Our consideration of the unauthenticated document should not be construed in derogation of the requirement of authentication as set forth in NRCP 56(e). We accord credence to the document on appeal primarily because of respondents' failure to timely object to its admission into evidence. All relevant evidence is admissible unless barred by a particular rule of evidence. The responsibility for objecting to the admission of incompetent evidence devolves upon the party who seeks its exclusion. See NRS 47.040(1)(a). "A rule of evidence not invoked is waived." I Wigmore on Evidence 790 (Tiller's Rev. 1983). In their reply points and authorities in support of summary judgment, respondents had the opportunity to object to the trial court's consideration of the document. They did not do so. Only after appellants filed their opening brief on appeal did respondents move to strike references to information contained in the document. Indeed, as far as we can determine, the district court considered the unauthenticated document in reaching its decision.
*251 Because we find there was a material issue of fact which might affect respondents' statutory immunity, the district court erred in granting summary judgment for respondents. We therefore reverse the order granting summary judgment and remand the case for trial.
NOTES
[1] Respondents have filed a motion to strike a portion of appellants' response to their petition for rehearing. Cause appearing, the motion is denied.
[2] Clark County was dismissed from the suit.
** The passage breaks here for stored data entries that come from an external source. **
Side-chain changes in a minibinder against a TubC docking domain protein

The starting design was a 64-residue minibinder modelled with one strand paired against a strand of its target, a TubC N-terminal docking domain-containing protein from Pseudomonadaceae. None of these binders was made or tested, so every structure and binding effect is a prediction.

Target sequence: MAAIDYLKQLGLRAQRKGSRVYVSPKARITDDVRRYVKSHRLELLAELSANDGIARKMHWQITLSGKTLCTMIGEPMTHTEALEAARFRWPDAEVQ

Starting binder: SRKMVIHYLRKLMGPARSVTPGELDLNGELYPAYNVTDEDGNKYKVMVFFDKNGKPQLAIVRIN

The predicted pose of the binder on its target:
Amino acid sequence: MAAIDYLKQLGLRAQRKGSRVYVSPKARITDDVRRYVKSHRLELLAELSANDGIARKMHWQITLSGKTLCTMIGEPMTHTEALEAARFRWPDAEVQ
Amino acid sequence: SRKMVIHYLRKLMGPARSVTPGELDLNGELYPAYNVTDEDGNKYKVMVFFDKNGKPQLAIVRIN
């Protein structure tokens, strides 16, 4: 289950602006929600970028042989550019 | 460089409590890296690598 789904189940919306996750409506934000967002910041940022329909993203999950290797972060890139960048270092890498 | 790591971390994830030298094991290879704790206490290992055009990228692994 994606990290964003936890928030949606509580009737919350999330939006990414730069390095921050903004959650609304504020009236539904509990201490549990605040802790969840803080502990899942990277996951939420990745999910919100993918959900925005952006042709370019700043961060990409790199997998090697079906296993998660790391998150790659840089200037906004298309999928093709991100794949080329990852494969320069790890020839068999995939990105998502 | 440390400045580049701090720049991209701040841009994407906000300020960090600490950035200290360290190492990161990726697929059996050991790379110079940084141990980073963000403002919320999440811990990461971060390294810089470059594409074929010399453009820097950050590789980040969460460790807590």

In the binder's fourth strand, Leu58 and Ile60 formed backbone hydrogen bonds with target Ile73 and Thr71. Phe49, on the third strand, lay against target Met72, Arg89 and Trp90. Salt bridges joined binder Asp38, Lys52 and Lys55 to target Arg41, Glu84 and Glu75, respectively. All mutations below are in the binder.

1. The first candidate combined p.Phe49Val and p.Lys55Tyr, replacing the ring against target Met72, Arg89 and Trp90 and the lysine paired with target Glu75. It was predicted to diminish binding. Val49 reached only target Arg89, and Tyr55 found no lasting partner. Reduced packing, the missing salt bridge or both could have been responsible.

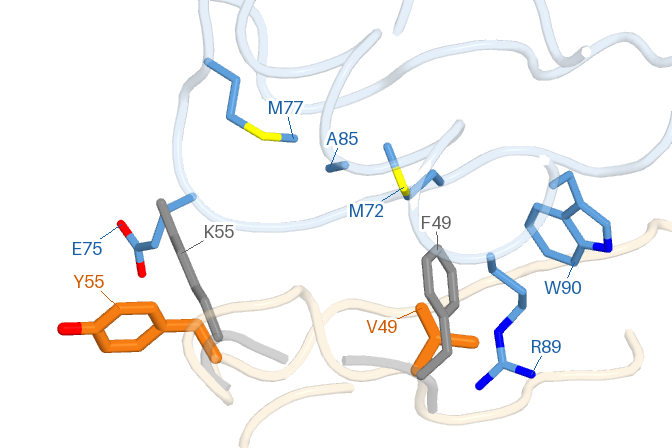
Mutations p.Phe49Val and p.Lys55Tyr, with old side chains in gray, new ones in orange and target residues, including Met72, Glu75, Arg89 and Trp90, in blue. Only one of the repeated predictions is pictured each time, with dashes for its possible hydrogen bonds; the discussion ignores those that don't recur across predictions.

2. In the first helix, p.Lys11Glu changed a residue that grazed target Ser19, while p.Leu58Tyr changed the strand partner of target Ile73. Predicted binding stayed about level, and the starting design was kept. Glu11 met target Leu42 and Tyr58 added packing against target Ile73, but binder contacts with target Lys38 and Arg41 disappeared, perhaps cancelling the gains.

This Court, in # 10735, affirmed the judgment of dismissal. 613 P.2d 407.
[3] NRS 433A.380 states as follows:
"Conditional release: Liability of state; restoration of rights; notice to court, district attorney.
"1. Except as otherwise provided in subsection 4, any person involuntarily admitted by a court may be conditionally released from a public or private mental health facility on convalescent leave when, in the judgment of the medical director of the facility, the convalescent status is in the best interest of the person and will not be detrimental to the public welfare.
"2. When a person is conditionally released pursuant to subsection 1, the state or any of its agents or employees are not liable for any debts or contractual obligations, medical or otherwise, incurred or damages caused by the actions of the person.
"3. When a person who has been adjudicated by a court to be incompetent is conditionally released from a mental health facility, the administrative officer of the mental health facility shall petition the court for restoration of full civil and legal rights as deemed necessary to facilitate the incompetent person's rehabilitation.
"4. A person who was involuntarily admitted by a court because he was likely to harm others if allowed to remain at liberty may be conditionally released only if, at the time of the release, written notice is given to the court which admitted him and to the district attorney of the county in which the proceedings for admission were held."
[4] Respondents argued Maatallah's status in July, 1976 was "voluntary," although this would seem to undermine their immunity argument.
[5] If the trier of fact finds that Maatallah was on conditional release pursuant to NRS 433A.380 at the time of the killings, the trier of fact must further determine whether Maatallah's compliance with the conditions of his release was properly being monitored by LVMHC. Invocation of immunity for the actions of persons conditionally released is contingent upon the state's good faith efforts to enforce those conditions upon which release is premised.